Et, la douce Paola s'approche, tenant, de la main gauche, une bouteille par le col et tendant un verre rempli de son autre main. Mais en réalité, ce n'est pas la une simple boisson qu'elle apporte, mais un élixir, permettant de voir, au travers des cartes, le jeu des adversaires et que la reine a acheté fort cher, à un puissant mage, afin de mettre toute les chances de son côté.

Le jeune Cagliostro ne peut s'empêcher de sourire, pensant en lui-même : Ah ! Ah ! On va bien rigoler, car averti par un songe prophétique, j'ai pu faire remplacer ta mixture endiablée par un bon vieil armagnac de derrière les fagots.

Ne se doutant de rien Catherine fini son verre et le jeu se poursuit. Curieux, pense-t-elle, le breuvage avait un goût excellent mais les effets magiques sont un peu long à se manifester, je devrais peut-être en prendre encore.

-   Paola un autre verre.

Et puis un autre et encore un autre, toujours sans résultat. Alors une idée commence à faire son chemin. Satané alchimiste, il m'a trahi, par Saint Barthélémy, ma vengeance sera terrible, je le jure.
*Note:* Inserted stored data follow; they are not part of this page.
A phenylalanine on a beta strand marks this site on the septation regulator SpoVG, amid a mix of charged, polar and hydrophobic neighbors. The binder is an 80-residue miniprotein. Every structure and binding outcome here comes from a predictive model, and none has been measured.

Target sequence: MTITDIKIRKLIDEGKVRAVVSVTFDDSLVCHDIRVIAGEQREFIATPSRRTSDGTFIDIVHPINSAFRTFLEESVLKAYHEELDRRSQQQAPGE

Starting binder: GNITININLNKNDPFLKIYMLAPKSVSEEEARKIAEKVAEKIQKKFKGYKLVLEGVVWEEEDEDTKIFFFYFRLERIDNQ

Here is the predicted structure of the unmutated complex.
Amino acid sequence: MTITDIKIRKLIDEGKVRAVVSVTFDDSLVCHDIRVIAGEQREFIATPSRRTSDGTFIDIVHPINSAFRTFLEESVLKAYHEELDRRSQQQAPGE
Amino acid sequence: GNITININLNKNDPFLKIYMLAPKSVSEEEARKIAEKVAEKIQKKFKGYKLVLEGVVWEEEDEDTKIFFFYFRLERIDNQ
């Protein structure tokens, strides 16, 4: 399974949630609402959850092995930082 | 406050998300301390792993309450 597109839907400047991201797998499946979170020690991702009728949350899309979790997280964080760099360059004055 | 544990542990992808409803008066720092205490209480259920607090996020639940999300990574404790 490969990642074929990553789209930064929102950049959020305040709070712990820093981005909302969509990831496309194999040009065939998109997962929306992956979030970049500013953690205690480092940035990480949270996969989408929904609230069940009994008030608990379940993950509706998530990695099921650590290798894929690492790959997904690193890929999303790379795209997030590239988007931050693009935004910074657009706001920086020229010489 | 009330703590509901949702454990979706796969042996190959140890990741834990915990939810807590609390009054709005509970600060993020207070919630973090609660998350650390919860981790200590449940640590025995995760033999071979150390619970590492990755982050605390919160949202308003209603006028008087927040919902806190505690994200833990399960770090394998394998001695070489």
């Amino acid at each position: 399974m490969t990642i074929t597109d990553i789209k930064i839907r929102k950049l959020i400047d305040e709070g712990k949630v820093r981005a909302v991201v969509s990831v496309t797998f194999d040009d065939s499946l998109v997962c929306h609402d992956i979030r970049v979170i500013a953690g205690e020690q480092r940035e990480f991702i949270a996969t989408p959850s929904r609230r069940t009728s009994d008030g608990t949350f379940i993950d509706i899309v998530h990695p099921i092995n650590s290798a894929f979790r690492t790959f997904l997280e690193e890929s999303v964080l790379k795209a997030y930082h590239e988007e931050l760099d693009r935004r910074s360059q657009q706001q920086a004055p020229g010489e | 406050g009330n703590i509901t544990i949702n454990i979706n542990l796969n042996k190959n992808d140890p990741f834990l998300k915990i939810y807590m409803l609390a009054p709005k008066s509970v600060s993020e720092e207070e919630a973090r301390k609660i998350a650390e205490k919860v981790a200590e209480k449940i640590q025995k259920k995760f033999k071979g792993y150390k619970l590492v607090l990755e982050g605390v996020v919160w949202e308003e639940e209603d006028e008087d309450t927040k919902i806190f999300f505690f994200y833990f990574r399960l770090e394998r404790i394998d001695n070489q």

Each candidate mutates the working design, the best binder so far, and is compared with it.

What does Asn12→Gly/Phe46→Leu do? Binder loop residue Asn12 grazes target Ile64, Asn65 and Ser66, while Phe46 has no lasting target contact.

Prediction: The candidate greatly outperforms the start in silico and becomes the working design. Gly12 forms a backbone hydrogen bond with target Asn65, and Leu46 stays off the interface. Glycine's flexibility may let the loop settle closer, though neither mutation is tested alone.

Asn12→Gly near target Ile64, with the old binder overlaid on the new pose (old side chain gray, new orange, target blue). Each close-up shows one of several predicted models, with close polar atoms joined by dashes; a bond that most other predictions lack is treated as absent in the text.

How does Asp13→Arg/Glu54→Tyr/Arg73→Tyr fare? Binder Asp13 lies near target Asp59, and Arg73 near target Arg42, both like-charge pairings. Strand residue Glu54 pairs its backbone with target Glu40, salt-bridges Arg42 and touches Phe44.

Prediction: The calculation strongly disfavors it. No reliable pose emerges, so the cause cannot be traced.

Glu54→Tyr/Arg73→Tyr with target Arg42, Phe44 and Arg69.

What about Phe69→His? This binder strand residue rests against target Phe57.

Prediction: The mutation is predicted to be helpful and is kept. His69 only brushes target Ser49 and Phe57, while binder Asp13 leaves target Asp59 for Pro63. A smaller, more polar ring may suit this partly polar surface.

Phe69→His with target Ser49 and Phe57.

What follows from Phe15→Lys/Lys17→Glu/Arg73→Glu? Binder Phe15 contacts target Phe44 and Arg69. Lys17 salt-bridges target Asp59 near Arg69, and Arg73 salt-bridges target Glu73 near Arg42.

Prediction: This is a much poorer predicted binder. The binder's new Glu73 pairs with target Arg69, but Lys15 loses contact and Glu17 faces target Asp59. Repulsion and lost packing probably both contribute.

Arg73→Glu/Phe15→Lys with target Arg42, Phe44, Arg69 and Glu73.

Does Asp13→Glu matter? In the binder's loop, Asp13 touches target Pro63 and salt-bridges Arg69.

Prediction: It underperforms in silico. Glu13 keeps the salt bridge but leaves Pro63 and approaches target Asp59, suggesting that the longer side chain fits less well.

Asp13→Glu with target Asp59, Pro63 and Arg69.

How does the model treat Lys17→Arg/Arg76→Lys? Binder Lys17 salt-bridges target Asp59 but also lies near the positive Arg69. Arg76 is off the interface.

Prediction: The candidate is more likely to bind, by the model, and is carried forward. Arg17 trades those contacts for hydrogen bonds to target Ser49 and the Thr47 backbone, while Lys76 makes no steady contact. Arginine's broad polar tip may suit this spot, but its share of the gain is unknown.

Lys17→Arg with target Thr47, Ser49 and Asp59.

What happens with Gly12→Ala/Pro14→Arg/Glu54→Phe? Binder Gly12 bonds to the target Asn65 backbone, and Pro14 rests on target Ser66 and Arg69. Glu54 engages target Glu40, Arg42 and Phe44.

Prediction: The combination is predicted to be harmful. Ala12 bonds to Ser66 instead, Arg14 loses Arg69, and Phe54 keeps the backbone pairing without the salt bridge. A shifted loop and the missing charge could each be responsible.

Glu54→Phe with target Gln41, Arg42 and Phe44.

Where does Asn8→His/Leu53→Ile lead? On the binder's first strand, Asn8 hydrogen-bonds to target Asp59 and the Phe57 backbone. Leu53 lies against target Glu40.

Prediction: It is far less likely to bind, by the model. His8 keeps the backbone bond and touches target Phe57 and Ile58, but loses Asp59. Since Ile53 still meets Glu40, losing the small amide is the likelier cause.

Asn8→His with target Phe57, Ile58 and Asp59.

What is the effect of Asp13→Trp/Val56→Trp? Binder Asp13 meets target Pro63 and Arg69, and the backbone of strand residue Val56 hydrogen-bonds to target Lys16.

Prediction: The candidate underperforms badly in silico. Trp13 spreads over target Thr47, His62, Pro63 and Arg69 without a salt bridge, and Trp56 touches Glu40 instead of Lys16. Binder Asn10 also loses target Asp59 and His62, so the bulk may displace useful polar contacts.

Mais l'esprit complètement embrumé par les vapeurs de l'alcool, la voilà qui s'embrouille dans ses stratégies, se met à jouer n'importe comment, pour finalement se trouver complètement lessivée. Et à demi mi-titubant, mi-protestant, elle est obligée d'abandonner la partie.
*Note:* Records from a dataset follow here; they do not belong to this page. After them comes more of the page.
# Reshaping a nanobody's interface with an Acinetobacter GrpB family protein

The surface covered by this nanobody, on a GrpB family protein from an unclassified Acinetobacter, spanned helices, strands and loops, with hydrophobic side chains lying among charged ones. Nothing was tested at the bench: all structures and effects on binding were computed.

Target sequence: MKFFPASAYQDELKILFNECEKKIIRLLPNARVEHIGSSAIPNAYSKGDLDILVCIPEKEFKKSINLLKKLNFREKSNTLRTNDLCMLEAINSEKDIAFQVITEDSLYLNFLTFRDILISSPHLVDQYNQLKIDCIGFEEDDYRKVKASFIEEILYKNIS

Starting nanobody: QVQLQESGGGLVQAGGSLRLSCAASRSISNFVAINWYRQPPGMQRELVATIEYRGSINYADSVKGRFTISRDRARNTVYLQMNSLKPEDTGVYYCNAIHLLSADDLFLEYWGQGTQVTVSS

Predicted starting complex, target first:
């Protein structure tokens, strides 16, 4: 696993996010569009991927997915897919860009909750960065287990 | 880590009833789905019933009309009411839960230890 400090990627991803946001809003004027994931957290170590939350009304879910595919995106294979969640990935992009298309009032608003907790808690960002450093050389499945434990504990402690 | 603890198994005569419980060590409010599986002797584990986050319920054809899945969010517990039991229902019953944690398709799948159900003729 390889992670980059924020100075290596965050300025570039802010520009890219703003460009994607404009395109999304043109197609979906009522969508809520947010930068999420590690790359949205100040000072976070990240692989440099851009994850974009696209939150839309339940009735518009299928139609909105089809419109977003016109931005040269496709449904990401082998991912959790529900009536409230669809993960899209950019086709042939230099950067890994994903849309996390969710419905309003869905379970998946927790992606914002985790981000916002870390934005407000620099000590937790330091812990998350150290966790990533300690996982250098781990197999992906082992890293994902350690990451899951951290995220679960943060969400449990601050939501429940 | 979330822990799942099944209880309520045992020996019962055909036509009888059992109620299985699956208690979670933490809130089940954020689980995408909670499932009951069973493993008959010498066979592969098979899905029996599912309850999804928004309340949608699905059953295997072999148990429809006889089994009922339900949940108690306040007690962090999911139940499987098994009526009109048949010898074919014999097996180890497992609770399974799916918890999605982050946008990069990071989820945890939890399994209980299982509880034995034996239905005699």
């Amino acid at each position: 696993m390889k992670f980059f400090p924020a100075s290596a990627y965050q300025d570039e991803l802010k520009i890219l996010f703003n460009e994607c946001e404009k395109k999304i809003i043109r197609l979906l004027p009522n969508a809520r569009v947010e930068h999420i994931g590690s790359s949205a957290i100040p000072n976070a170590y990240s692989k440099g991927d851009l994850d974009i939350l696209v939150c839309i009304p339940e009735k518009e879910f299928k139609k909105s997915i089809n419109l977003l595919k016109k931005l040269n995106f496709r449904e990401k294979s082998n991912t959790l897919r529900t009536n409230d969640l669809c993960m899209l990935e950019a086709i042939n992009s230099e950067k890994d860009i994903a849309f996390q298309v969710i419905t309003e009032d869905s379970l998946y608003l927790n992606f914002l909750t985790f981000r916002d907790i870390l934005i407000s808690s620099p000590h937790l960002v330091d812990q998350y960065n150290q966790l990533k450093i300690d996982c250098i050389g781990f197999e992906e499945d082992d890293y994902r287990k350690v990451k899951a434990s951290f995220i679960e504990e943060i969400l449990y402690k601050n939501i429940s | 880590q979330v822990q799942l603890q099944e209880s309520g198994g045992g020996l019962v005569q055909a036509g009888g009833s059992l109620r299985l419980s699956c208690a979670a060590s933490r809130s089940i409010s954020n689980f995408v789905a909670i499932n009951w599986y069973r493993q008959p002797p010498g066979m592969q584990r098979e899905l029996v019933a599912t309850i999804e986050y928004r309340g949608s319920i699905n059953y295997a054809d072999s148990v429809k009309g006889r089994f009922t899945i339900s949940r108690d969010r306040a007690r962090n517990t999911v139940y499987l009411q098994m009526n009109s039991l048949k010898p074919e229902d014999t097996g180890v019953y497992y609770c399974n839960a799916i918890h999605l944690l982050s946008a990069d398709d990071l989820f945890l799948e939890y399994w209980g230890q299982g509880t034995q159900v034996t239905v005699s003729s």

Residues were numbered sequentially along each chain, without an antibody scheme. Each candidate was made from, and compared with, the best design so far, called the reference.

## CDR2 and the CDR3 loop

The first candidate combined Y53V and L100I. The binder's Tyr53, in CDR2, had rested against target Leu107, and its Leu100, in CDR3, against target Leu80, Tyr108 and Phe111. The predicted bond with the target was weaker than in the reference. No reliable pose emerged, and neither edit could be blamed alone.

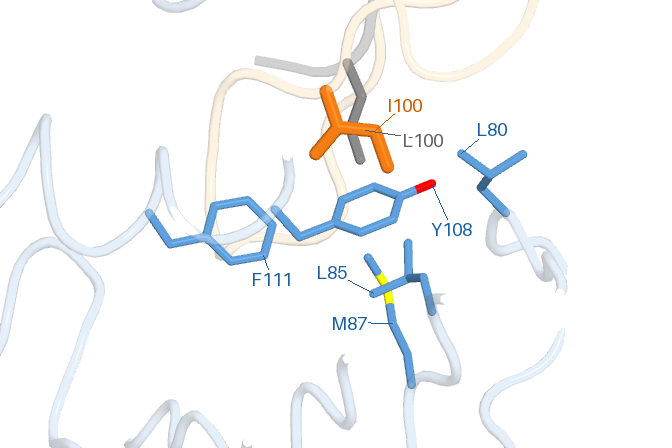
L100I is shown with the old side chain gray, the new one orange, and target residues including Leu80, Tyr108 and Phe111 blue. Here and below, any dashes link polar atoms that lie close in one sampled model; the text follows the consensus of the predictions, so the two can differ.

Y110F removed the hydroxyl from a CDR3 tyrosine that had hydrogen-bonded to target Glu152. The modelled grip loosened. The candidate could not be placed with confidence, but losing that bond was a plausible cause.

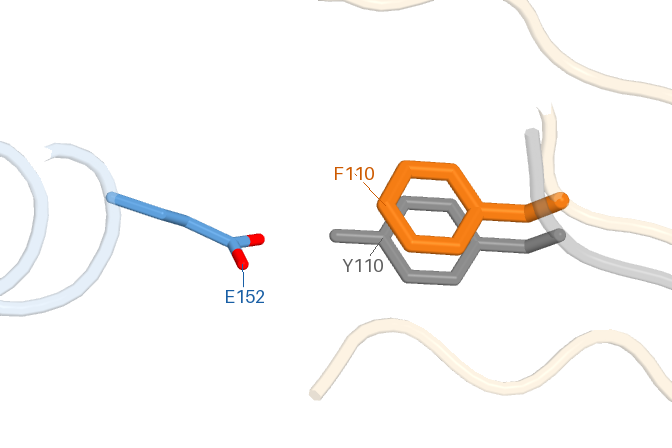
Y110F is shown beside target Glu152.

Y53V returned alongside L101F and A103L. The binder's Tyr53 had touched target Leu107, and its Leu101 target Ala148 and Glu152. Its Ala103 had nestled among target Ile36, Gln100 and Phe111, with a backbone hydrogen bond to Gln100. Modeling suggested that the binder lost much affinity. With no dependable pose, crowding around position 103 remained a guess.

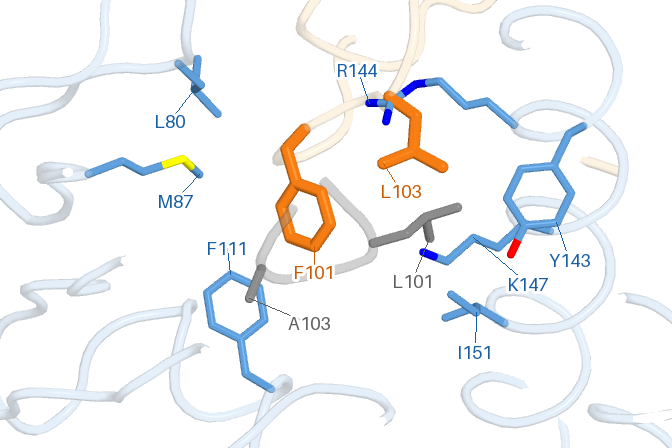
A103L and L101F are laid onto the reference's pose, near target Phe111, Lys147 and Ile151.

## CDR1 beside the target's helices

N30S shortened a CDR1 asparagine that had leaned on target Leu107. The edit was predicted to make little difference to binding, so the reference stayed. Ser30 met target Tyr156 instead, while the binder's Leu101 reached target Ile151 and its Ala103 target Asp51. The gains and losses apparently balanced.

S'emparant du verre, encore à moitié plein, resté sur la table le jeune comte s'exclame :

-   Quelle déchéance ! Mon Dieu ! Une reine de France, carburant au 10 ans d'âge !

-   Hélas ! Mais où sont les… Dames du temps jadis ?, rajoute le poète.

Cagliostro pose alors ingénument le verre près de lui. Et la partie reprend de plus belle. L'or s'accumule sur le tapis. C'est alors que dirigeant sa force mentale sur le verre, il fit apparaitre brièvement les cinq cartes adverses : dix, valet, dame, roi tous de carreau et as de cœur. Maintenant il sait que son adversaire bluffe et qu'il n'a aucun jeu. Avec son carré de neuf, il peut porter l'estocade.

-   Tous les écus qui me restent pour voir, lance-t-il, certain de sa victoire.

-   Quinte flush royal, Lui rétorque Villon, étalant ses cartes.

Le jeune comte est médusé, effondré, éberlué, il n'arrive pas à comprendre comment il a pu dans sa vision confondre un carreau et un cœur.

François exulte, personne ne s'est rendu compte, il a escamoté l'as de cœur de son jeu pour le remplacer par l'as de carreau caché dans sa ceinture. C'est lui le champion !!!

-   Je dédie ma victoire à tous mes amis, voleurs, tricheurs, ripailleurs, gais lurons. Et vous frères humains qui après nous vivez, priez Dieu que tous nous veuille absoudre.